Stocks’ resiliency. U.S. stocks have been resilient this week, with the S&P 500 Index climbing 1.2% through Wednesday’s close amid light volumes. Stock investors barely flinched after minutes from the Federal Reserve’s (Fed) July meeting were released Wednesday, even as the spread between the 2-year and 10-year U.S. Treasury yields dipped below zero in trading. We’re encouraged by signs of recovery in U.S. stocks after a 6% pullback over these past few weeks. However, we’re in the dog days of summer with light data flow, so more volatility could be ahead as investors focus on headlines.

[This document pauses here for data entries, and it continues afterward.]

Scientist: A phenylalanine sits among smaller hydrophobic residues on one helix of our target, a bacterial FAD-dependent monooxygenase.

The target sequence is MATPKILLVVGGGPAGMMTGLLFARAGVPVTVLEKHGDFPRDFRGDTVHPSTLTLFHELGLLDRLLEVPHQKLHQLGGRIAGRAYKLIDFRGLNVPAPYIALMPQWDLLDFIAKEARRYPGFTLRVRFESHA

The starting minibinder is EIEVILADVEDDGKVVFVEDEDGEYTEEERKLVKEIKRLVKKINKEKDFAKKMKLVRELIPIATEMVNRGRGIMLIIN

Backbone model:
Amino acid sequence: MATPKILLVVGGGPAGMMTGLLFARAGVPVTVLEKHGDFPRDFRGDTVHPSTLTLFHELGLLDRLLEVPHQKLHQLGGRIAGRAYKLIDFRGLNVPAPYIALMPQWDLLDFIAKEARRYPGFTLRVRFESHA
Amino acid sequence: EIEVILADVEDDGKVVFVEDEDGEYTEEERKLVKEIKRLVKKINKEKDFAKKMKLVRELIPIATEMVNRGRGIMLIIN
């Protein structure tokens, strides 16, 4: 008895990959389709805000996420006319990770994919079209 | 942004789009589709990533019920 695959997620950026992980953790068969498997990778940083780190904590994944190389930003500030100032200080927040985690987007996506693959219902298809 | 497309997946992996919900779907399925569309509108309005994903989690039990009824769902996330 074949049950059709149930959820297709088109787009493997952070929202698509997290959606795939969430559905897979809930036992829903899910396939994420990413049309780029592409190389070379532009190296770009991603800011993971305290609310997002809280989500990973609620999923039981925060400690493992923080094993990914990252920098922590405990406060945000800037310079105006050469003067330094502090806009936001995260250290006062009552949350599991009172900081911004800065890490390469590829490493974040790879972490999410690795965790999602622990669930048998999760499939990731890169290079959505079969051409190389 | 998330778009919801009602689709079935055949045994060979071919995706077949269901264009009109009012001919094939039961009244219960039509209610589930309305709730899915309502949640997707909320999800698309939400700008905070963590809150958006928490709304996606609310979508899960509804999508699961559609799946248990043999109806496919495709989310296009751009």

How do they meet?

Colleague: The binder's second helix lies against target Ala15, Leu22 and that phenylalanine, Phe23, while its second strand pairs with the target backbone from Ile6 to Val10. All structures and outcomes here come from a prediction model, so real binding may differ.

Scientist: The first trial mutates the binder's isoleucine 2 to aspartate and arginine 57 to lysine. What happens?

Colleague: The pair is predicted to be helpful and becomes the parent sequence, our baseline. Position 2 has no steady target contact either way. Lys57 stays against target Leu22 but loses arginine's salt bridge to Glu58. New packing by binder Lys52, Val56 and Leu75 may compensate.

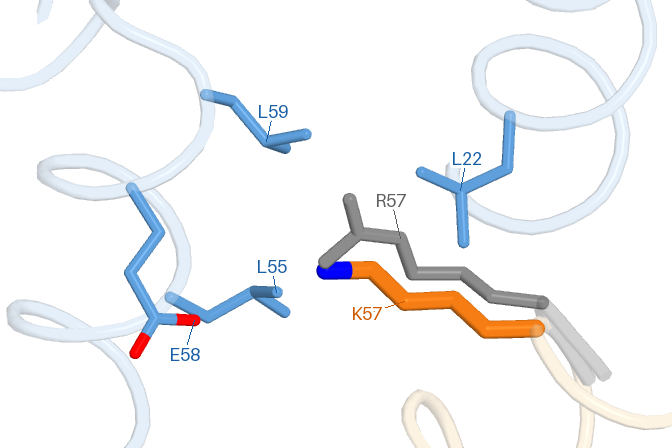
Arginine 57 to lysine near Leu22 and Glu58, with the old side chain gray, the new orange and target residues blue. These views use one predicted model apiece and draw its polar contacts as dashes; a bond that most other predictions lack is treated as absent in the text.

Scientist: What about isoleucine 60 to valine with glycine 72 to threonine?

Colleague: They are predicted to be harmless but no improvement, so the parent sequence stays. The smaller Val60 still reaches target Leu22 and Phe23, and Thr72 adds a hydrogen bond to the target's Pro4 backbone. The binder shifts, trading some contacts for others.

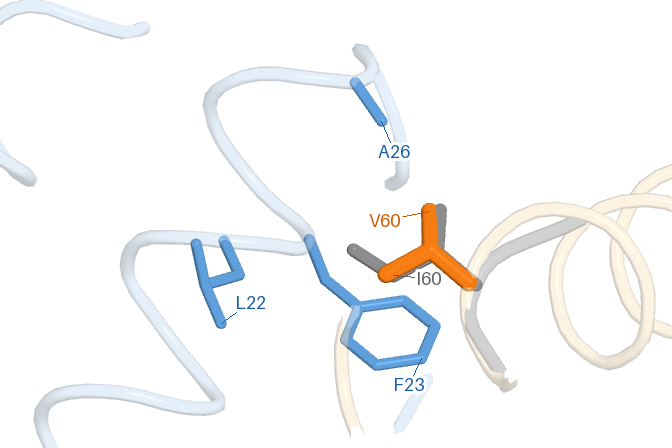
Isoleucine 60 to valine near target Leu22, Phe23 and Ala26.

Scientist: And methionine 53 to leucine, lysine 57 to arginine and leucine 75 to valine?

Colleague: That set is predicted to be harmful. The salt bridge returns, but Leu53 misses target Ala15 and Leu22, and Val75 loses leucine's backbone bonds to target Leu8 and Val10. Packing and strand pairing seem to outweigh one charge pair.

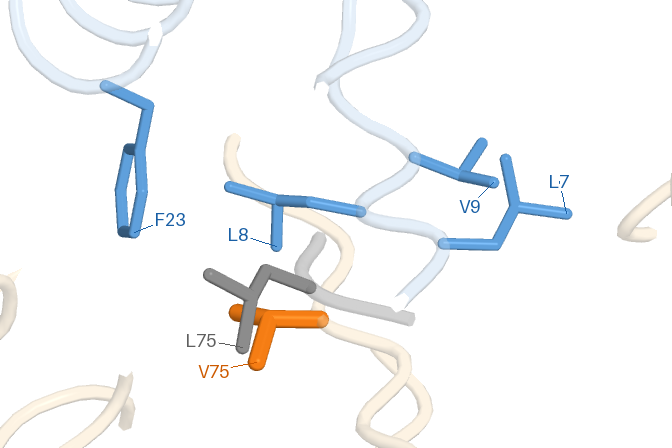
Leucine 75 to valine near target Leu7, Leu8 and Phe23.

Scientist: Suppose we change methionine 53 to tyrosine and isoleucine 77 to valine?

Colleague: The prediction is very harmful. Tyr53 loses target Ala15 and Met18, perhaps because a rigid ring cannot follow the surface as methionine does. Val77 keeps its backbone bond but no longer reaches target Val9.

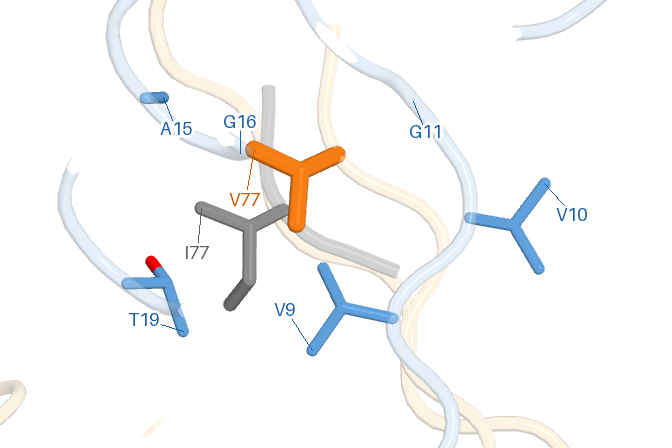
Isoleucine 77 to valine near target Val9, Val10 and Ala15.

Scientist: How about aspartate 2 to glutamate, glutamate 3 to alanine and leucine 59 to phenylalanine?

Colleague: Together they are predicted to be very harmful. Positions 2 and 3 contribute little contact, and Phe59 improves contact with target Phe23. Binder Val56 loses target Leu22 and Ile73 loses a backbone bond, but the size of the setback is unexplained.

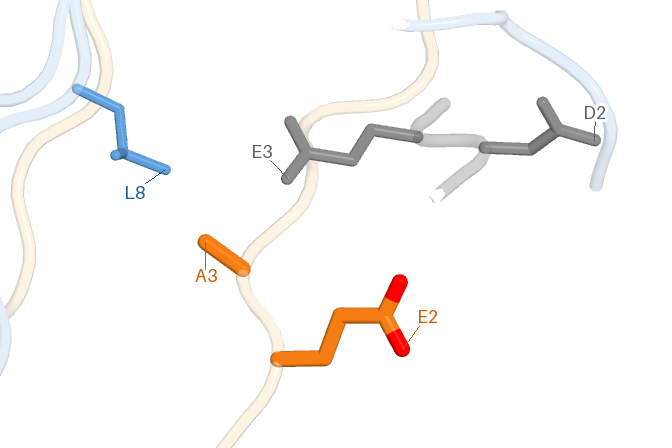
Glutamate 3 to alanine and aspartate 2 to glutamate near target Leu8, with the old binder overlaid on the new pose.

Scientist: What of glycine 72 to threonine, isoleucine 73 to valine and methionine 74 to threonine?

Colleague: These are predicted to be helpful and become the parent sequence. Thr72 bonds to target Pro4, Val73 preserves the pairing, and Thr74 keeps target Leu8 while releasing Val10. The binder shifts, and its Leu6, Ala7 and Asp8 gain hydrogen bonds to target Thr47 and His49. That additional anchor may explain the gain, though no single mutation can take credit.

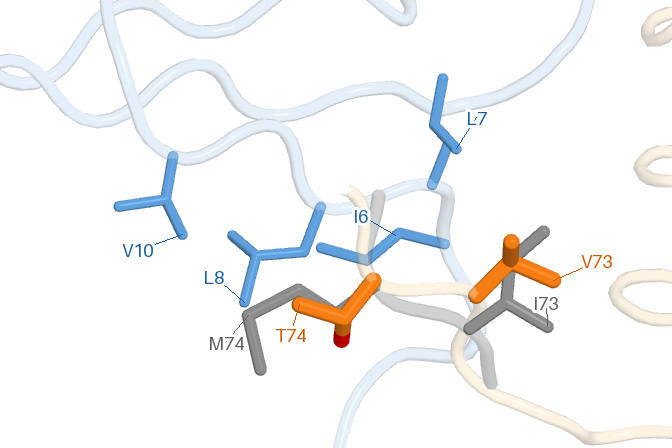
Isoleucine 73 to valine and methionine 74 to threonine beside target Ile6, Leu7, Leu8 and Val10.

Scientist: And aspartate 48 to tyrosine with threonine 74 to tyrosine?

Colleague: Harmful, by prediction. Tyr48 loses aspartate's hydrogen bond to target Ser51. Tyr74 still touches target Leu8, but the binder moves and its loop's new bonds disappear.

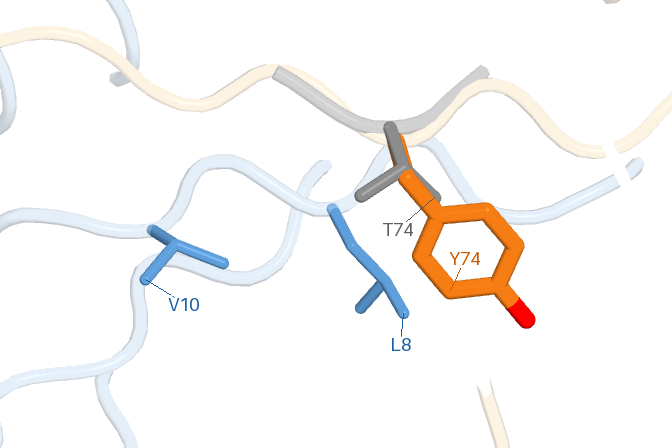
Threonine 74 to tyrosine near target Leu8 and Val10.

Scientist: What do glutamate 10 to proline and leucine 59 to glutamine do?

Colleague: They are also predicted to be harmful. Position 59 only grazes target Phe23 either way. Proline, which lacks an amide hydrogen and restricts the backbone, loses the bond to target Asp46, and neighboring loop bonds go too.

Complexity behind the rate cut. Newly released July Fed meeting minutes showed the complexity of policymakers’ discussions leading up to the first rate cut of this economic cycle. The minutes reinforced Fed Chair Jerome Powell’s description of the rate cut as a “mid-cycle adjustment,” even though they offer few clues on what the Fed will do next. We’ll delve more into the July meeting minutes later today on the LPL Research blog.
Global manufacturing stuck in a rut. Global manufacturing is still stuck in a rut, according to preliminary Markit Purchasing Managers’ Index (PMI) data for August. Eurozone PMI rebounded slightly, but manufacturing health in that region remains near a multi-year low. Germany’s PMI posted a seventh straight month in contractionary territory (below 50), while Japan’s PMI stayed in contractionary territory for a fourth month. Global manufacturing has been the sector hardest hit by prolonged trade tensions and weakened demand, and we don’t expect to see much improvement until a U.S.-China trade resolution is reached. Even then, a recovery in manufacturing may take some time.